Professor David Adams discusses his research.
Duration: 4.03mins
Speakers
S1 Professor David Adams, Professor of Hepatology
Transcript
My primary research interest is in liver disease and specifically in the immunology of liver disease. So many of the diseases that we treat in the clinic are driven by an immune inflammatory response which causes damage to the liver resulting in hepatitis and cirrhosis. My interest has been trying to understand the mechanisms that underlie that damaging response and particularly focusing on two areas; one is factors that regulate that local response within the liver and the second area, which has been a long standing interest of mine, is understanding how damaging inflammatory cells are.
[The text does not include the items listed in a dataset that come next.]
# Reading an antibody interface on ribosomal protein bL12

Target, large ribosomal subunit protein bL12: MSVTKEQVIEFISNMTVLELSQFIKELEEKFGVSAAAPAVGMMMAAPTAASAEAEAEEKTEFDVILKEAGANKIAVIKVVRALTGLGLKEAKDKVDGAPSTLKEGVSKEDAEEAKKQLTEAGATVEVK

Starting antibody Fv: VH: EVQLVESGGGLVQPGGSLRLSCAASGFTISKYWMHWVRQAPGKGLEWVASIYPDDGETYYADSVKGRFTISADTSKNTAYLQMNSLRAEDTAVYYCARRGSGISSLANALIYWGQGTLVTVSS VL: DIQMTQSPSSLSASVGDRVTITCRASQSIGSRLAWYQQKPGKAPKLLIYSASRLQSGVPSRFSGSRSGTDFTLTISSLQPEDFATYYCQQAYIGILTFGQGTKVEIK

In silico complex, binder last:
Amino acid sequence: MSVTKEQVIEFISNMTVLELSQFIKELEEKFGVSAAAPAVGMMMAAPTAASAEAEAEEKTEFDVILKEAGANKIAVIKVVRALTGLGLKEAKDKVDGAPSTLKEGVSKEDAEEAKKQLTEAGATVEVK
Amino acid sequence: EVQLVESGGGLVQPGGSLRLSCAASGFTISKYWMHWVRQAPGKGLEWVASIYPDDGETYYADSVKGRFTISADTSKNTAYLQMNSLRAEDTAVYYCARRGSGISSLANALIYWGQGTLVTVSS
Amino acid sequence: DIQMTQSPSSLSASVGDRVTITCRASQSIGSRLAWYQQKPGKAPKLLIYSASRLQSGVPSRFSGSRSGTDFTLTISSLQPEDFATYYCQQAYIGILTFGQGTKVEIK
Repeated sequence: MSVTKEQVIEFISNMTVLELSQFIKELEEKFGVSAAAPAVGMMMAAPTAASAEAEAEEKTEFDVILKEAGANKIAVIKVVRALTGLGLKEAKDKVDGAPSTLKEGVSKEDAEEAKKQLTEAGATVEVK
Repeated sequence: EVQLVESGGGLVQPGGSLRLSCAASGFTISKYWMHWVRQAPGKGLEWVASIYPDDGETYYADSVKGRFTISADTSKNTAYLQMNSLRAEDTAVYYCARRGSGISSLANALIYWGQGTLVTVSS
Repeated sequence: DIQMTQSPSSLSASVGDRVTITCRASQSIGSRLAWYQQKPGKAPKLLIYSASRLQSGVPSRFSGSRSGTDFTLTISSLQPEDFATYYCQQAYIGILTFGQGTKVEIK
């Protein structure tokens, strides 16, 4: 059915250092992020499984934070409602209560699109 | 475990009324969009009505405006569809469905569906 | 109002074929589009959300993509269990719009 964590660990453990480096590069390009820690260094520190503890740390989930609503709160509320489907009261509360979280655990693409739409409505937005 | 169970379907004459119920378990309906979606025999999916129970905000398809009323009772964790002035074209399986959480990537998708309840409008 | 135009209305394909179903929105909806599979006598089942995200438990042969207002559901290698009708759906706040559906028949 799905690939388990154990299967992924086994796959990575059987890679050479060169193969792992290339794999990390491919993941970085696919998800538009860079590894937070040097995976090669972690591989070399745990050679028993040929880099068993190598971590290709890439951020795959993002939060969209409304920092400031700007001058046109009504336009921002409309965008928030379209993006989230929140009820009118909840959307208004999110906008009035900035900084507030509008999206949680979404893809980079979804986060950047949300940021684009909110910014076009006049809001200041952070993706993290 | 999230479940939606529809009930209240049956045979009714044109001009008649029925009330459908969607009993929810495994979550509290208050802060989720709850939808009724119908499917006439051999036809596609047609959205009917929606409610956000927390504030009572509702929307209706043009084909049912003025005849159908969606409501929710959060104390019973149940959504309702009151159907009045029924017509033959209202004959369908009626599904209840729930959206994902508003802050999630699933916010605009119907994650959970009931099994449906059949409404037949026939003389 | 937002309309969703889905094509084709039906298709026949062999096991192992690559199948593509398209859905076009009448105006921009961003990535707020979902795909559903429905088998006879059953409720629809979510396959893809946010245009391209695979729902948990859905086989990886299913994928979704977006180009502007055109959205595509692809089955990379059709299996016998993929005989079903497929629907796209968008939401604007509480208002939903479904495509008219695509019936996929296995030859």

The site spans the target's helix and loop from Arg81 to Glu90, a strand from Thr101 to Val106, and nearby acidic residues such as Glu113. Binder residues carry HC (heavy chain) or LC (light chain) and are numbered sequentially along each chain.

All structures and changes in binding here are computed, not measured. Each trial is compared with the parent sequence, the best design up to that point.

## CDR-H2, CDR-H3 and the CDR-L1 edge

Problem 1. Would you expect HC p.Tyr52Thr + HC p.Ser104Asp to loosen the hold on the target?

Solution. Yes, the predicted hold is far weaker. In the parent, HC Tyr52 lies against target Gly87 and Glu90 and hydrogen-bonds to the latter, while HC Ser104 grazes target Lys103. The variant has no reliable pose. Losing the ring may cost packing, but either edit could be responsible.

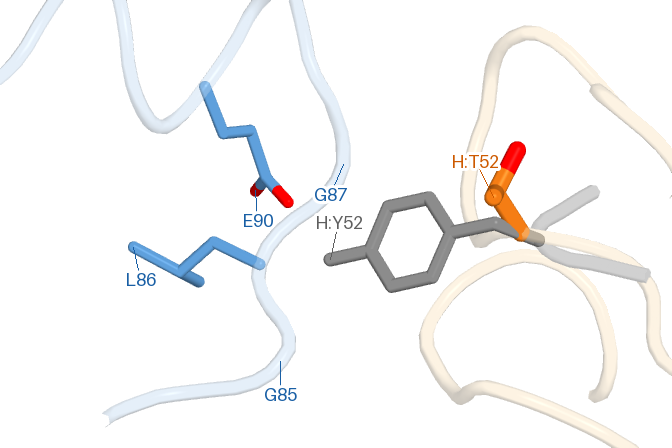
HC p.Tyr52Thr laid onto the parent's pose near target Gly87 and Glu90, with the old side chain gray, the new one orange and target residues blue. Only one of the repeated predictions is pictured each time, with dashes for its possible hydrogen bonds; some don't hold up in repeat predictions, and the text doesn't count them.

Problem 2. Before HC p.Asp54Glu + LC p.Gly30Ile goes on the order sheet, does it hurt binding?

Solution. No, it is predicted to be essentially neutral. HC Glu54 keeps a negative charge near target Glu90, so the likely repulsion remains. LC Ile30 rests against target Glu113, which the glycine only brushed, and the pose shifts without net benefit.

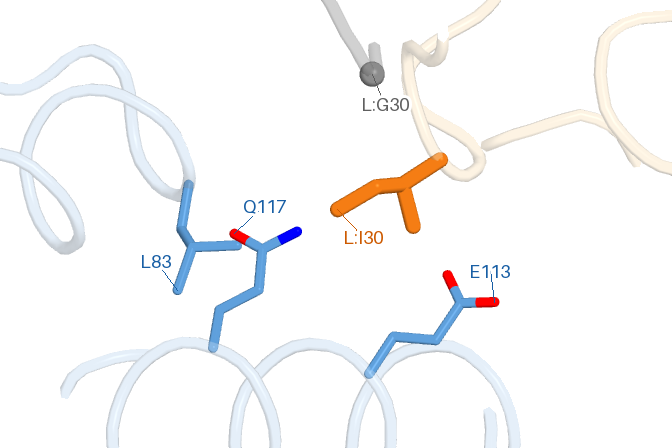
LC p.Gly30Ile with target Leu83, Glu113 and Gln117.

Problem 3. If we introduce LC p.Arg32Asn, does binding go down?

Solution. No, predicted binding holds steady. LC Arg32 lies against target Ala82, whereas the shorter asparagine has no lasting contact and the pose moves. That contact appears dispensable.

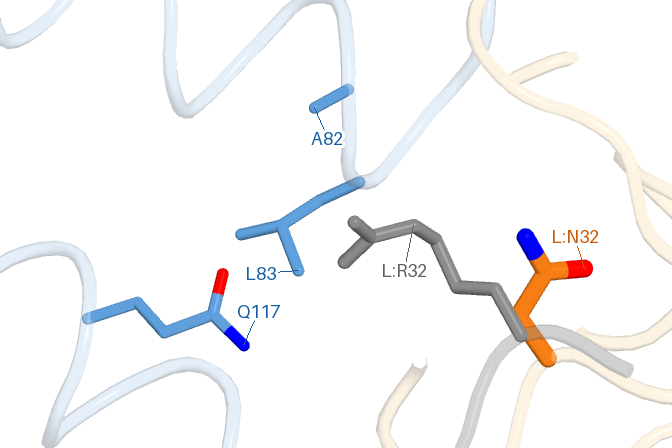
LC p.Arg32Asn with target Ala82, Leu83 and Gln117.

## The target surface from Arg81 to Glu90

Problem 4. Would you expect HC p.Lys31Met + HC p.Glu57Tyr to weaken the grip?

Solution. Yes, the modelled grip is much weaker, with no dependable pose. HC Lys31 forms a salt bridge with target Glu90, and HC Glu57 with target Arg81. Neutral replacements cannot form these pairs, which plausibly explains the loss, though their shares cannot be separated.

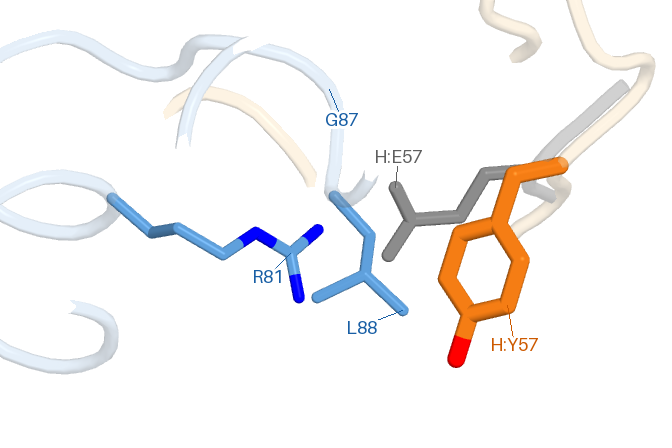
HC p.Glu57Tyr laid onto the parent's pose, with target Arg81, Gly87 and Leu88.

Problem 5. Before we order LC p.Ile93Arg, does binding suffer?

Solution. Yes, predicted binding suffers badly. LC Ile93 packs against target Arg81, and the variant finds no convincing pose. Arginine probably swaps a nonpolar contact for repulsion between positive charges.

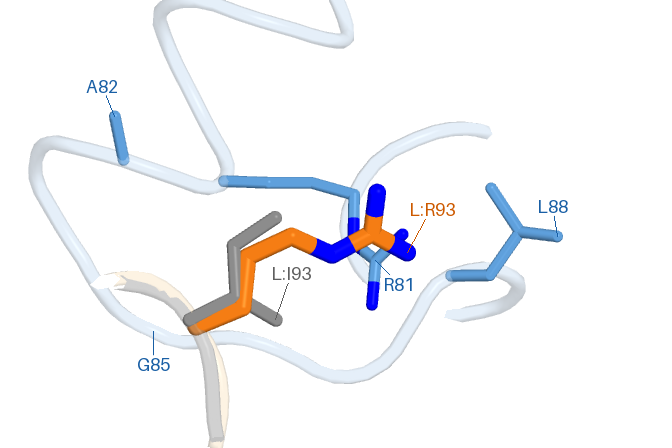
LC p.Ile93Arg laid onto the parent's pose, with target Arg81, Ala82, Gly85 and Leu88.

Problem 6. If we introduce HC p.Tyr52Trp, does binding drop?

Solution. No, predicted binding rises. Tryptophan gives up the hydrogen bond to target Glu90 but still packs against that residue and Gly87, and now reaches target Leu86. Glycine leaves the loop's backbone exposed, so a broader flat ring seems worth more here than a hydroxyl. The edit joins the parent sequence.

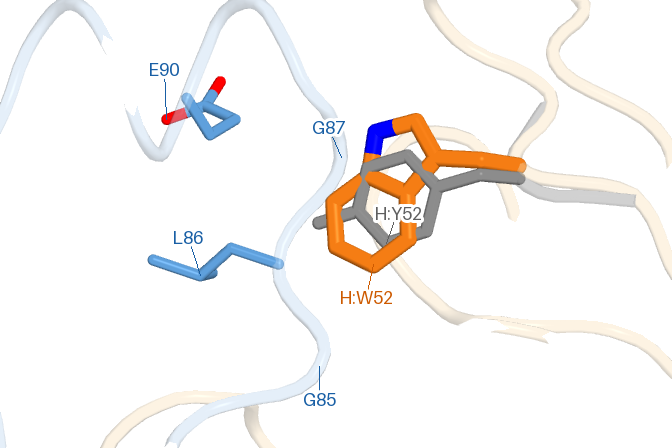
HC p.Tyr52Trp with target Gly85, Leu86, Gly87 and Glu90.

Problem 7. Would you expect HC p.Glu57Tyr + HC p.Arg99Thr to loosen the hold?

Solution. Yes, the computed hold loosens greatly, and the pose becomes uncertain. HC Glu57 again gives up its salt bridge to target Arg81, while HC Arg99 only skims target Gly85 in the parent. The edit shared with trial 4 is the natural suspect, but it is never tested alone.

One of the real pleasures about running a lab is that you have students and fellows who come from all over the world so we have had fellows from many countries in Europe, from Canada, Australia, the United States, India, and some of these have gone on to be very successful. So one of my recent PhD students is now an associate professor at the University of Calgary, [B… Epstein - 0:01:15] and he has just attracted a large research grant from the Canadian Government to develop a very important area of research which builds on the work he did with us in Birmingham. Other students of ours are running units in France, in Turkey and in Germany and many other countries. So it’s been a very exciting and interesting career working with people from all over the world.
We put a big emphasis on our students networking with senior researchers because this can be really inspirational for them to talk to people who have succeeded and who have really defined the field. We have a series of seminar programmes with invited researchers from all over the world visiting the university and we’ll also have people coming through and spending two or three days with us, funded for instance by the Centre for Liver Research. We’ve just recently had a long-standing senior clinical scientist, a colleague of mine from Australia, who came and spent two days with us and he spent a full day talking to our PhD students, going through their experiments and their data with them and this is something that they find enormously exciting to discuss their research with a senior person in the field who can give them advice. And also inspire them to hopefully take their work further.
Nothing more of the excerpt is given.